As I investigated, Napoleon had the idea of uniting Nantes to Brest with a canal.

For your information, if you use Google Maps to know how far these two cities are from each other, Google will tell that you will take 3h 4m by car to cover the 295km / 183 mi in between them.

The locations of:

After many historical episodes, as you can imagine, the canal was finalized in 1842.

These waterways have 365Km, including parts of 8 rivers, and holds 236 navigation locks.

About the tour

As part of a tour to bike in France, I suggested a two days ride along this canal.

Naturally, whenever I suggest a tour, I have to take into consideration many aspects such as the kind of group, what I perceive they want to see and to do, and also what are the conflicts in the group, among other aspects.

By conflicts, I mean situations such as more kilometers riding the bicycle versus more time visiting sites or resting.

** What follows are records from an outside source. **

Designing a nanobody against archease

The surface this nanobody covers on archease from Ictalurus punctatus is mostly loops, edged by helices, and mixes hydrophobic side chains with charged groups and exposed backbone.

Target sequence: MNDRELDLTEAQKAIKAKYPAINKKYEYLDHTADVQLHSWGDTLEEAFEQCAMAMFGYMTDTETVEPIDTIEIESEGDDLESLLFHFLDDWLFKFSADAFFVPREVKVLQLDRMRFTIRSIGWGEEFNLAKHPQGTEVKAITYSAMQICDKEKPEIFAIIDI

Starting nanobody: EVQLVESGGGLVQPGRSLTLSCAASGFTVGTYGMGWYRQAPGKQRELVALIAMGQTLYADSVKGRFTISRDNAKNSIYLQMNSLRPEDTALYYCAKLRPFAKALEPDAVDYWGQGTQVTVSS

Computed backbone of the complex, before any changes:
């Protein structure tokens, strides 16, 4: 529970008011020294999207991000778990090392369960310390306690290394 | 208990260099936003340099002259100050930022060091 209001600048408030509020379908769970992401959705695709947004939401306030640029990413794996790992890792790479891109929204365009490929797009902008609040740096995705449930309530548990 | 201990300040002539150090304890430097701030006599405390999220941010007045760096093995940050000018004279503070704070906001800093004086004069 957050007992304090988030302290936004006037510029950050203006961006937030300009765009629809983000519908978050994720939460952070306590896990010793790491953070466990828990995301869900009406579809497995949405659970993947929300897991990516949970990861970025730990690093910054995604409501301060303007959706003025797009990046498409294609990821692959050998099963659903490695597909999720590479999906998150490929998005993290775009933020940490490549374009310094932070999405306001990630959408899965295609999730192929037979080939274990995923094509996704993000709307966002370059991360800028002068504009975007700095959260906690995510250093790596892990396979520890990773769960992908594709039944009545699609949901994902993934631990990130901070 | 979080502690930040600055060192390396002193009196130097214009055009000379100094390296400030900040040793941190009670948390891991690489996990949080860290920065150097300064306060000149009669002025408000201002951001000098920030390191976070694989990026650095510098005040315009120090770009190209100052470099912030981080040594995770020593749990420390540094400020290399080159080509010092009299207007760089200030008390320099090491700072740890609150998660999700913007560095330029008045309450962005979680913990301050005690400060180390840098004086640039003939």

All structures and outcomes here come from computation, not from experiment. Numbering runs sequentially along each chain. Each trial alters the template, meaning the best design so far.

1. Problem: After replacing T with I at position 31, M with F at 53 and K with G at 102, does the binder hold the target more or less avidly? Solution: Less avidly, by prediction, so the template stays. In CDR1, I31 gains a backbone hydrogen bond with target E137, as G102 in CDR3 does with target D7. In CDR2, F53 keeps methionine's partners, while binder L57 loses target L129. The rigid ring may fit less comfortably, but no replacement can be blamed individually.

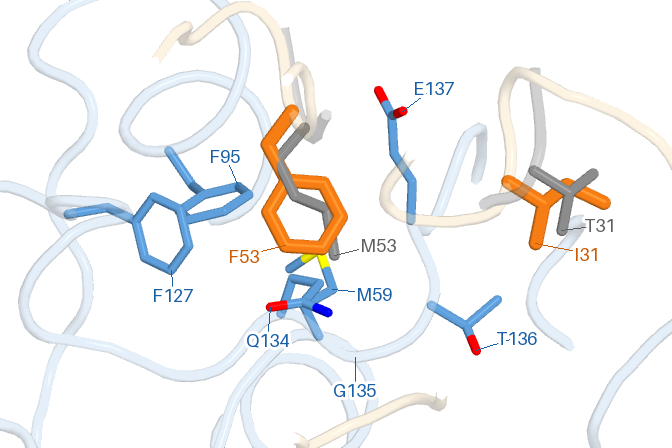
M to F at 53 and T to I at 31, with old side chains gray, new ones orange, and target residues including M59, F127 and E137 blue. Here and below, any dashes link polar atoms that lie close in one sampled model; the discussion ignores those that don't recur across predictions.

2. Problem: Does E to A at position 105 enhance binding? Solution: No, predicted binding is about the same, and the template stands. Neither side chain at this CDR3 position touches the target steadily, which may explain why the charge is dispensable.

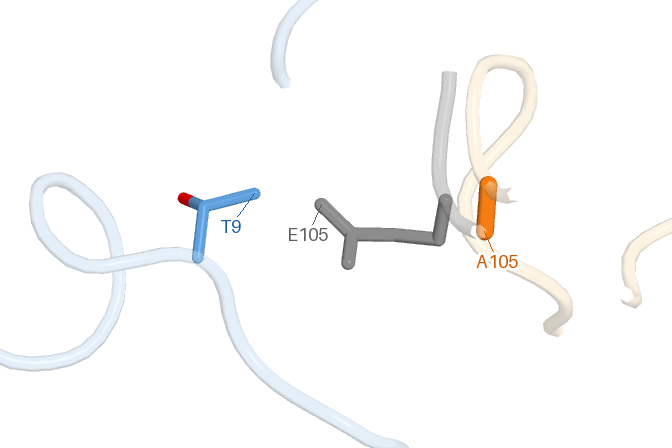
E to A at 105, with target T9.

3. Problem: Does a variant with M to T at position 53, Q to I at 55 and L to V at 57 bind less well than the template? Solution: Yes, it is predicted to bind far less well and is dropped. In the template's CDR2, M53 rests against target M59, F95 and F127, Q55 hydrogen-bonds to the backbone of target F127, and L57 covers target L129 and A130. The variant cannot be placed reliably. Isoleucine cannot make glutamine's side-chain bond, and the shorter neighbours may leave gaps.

I’m not expecting everyone in a group to have the same physical abilities, and in this group was no exception.

So, all in all, there were found some compromises for:

        • the bike ride lengths,
        • the number of monuments to visit,
        • and the time spent in each place. 

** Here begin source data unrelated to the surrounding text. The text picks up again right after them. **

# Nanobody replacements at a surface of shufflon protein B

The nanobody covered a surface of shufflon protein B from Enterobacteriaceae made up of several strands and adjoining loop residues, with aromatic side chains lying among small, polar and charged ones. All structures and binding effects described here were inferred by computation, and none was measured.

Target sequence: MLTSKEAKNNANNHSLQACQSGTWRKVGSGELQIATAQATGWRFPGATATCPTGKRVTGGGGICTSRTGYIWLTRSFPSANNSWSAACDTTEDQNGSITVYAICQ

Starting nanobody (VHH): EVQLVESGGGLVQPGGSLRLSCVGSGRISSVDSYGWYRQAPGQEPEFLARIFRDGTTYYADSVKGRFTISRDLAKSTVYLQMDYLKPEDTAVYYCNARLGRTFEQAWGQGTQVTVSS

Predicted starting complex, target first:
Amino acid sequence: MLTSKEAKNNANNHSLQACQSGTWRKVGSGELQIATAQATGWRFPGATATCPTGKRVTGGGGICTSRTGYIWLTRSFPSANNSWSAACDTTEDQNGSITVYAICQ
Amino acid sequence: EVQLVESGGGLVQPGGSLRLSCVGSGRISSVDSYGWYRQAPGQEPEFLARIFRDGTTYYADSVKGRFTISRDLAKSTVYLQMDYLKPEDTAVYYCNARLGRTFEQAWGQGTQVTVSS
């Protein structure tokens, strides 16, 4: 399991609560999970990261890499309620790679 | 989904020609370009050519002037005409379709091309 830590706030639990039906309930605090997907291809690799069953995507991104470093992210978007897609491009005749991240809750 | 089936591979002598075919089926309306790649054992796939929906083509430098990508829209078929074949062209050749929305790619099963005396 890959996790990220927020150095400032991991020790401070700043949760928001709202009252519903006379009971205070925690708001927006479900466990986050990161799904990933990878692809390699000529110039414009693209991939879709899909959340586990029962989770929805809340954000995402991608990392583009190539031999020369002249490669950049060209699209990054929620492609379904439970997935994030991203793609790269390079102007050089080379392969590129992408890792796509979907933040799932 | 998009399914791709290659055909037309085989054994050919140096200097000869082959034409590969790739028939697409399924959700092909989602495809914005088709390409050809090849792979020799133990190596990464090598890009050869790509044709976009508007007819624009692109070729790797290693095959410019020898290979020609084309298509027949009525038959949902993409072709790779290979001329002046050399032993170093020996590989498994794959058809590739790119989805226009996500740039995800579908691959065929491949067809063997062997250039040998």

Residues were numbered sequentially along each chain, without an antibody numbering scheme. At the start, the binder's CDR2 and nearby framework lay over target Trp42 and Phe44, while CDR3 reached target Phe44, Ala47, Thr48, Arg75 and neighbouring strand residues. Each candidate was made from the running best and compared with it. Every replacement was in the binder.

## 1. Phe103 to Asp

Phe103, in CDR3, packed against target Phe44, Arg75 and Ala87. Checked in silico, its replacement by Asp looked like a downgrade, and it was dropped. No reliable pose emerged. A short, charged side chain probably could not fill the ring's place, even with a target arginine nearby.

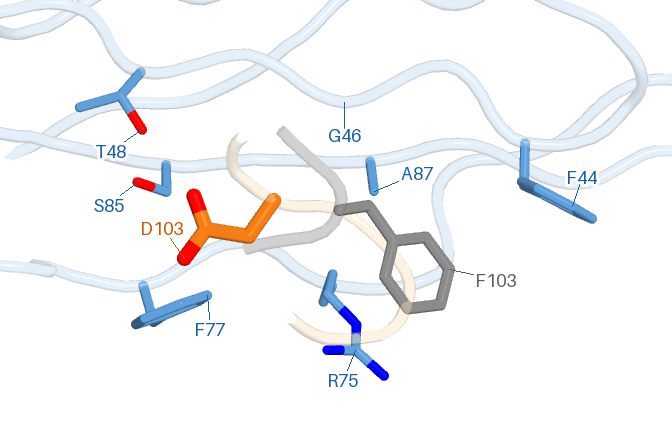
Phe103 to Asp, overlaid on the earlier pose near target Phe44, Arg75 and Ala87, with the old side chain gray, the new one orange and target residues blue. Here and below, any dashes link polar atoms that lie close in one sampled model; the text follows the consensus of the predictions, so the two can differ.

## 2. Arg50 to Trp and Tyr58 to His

I’m not saying it was an easy task.

The Nantes to Bres two days bike riding was comfortable to agree on because of many reasons:

        • most of the rides are on almost flat trails, considering always going along the canal;
        • the landscape is gorgeous, also thanks to the weather that was a great help;
        • there are many lovely places where you can rest;
        • the path is accessible by the support vehicle on several strategic spots.

The two days rides:

        • 1st day – From Châteaulin to Châteauneuf-du-Faou – 47Km
        • 2nd day – From Châteauneuf-du-Faou to Étang du Coronc – 65Km, including a detour to visit Carhaix-Plouguer.

The elevation gain for both bike rides was irrelevant.

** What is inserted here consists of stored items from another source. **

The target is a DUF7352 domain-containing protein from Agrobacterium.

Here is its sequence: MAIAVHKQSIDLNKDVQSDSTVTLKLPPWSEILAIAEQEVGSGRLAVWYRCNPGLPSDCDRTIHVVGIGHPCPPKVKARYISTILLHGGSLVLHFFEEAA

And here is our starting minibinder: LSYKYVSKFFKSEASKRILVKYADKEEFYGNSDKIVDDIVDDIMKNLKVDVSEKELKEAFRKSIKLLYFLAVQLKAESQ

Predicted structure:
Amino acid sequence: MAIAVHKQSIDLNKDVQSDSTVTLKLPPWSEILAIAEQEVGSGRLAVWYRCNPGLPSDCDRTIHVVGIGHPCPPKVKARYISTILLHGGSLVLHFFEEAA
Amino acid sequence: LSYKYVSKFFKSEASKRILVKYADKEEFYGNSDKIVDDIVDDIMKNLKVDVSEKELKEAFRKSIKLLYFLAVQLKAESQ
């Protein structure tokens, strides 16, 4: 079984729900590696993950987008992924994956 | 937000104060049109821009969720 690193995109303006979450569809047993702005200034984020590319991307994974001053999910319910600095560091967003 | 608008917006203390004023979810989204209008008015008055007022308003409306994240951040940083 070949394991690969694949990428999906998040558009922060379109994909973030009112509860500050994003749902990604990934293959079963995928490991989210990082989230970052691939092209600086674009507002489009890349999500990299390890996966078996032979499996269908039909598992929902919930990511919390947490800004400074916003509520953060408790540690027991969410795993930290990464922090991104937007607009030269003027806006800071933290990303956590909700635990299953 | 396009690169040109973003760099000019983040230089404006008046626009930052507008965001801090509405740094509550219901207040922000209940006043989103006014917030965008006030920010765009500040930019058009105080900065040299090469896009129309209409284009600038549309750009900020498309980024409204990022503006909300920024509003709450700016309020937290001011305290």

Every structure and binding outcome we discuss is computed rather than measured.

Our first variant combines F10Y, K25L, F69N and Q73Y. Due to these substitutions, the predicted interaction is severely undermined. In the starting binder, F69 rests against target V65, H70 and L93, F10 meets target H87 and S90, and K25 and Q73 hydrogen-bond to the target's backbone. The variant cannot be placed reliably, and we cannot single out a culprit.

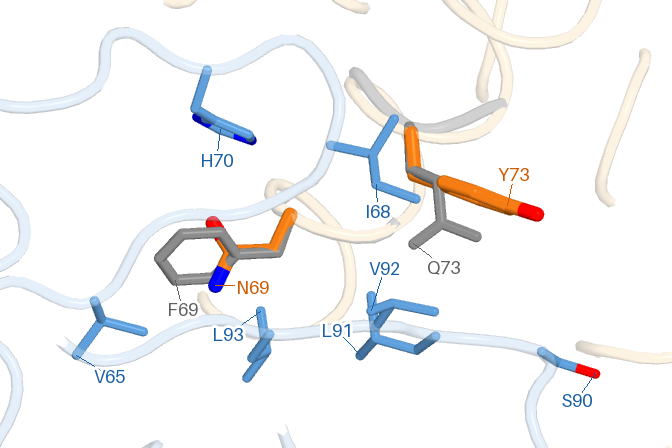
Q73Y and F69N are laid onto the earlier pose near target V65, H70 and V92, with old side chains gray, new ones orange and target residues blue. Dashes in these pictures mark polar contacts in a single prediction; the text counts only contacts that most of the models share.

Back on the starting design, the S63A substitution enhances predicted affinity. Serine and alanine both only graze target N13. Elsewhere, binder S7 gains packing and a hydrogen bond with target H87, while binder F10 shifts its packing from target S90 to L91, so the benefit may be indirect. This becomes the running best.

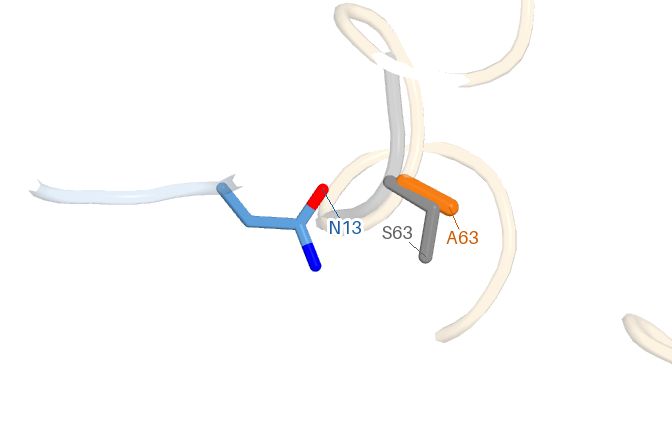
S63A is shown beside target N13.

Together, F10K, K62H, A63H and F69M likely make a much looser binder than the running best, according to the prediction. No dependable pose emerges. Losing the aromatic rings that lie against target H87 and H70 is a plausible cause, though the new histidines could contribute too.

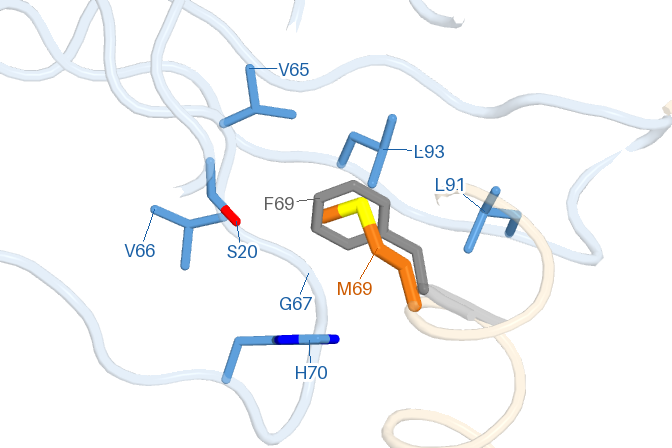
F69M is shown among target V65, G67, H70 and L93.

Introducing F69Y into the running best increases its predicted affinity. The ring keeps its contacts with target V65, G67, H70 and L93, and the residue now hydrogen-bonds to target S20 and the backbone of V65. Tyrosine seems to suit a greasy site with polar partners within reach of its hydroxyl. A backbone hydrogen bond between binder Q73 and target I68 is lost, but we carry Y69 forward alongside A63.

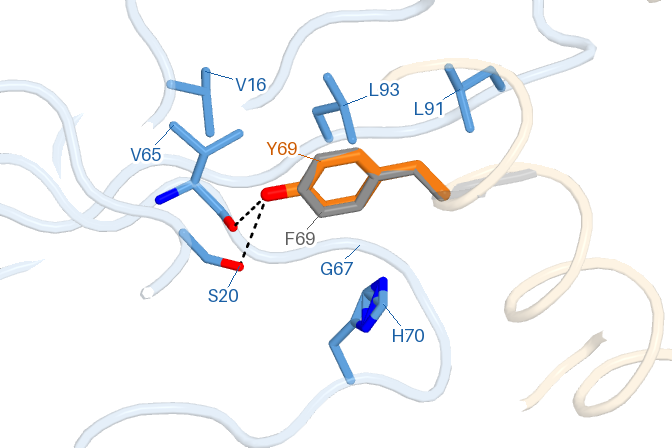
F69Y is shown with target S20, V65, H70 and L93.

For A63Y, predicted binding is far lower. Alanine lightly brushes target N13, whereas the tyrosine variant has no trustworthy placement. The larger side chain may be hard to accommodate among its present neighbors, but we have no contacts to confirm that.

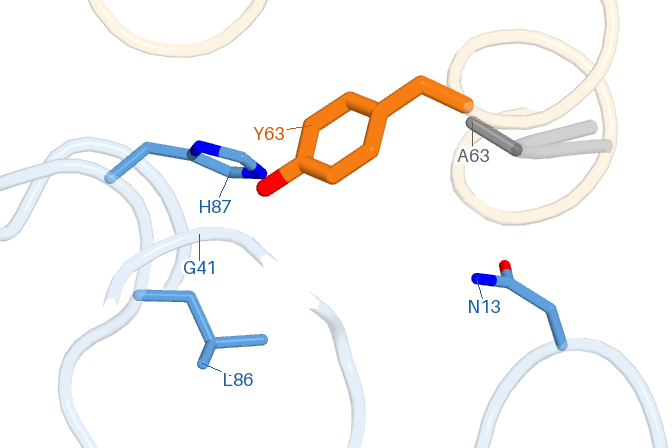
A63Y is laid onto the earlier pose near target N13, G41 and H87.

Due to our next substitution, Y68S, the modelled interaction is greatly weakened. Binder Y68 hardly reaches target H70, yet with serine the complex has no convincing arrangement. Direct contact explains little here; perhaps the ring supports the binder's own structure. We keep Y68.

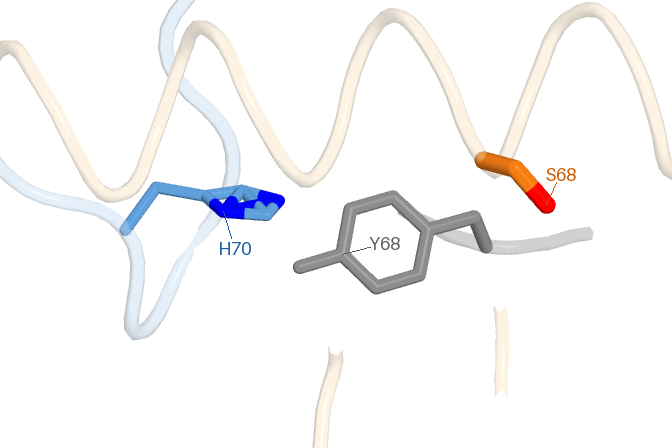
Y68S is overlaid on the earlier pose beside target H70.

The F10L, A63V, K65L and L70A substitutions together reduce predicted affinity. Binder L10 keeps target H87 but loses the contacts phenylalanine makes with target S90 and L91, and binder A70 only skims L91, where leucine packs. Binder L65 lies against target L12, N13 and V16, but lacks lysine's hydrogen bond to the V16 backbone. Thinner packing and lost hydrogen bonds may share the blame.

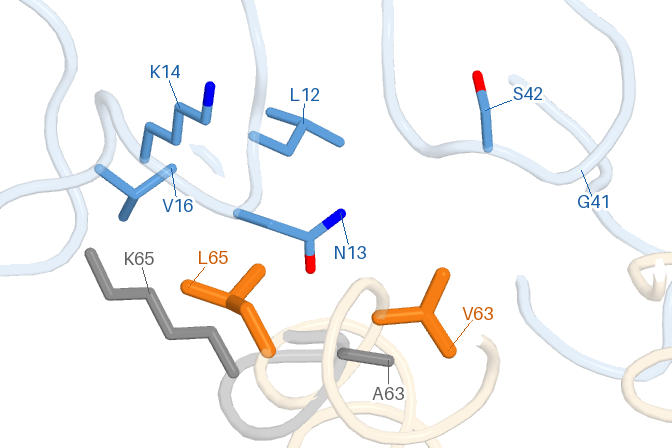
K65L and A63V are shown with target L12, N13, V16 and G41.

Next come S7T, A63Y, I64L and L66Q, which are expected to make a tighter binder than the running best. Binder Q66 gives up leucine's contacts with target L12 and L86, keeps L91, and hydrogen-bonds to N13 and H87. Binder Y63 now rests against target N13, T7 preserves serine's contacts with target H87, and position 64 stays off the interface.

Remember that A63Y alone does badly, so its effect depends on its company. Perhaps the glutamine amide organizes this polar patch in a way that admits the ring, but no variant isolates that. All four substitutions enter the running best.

Having done this is June is to expect good weather.

However, as you know, the meteo is crazy nowadays, and Britany is an area where it rains frequently.

Does Nantes belong to the region of the Loire Valley or Brittany?

Apparently, there are some strong feelings about this issue, please read: “Nantes appartient à la Bretagne, que cela vous plaise ou non” 

One thing for sure, Brest is well into the Brittany region.

No one in the group knew the area. I was the only one with some references for the canal because I was the one asked to organize the tour, and I came up with the suggestion to cycle there.

Please let me take this moment to thank the group for their trust in me, and, by their words, in the end, I think they really enjoyed the rides.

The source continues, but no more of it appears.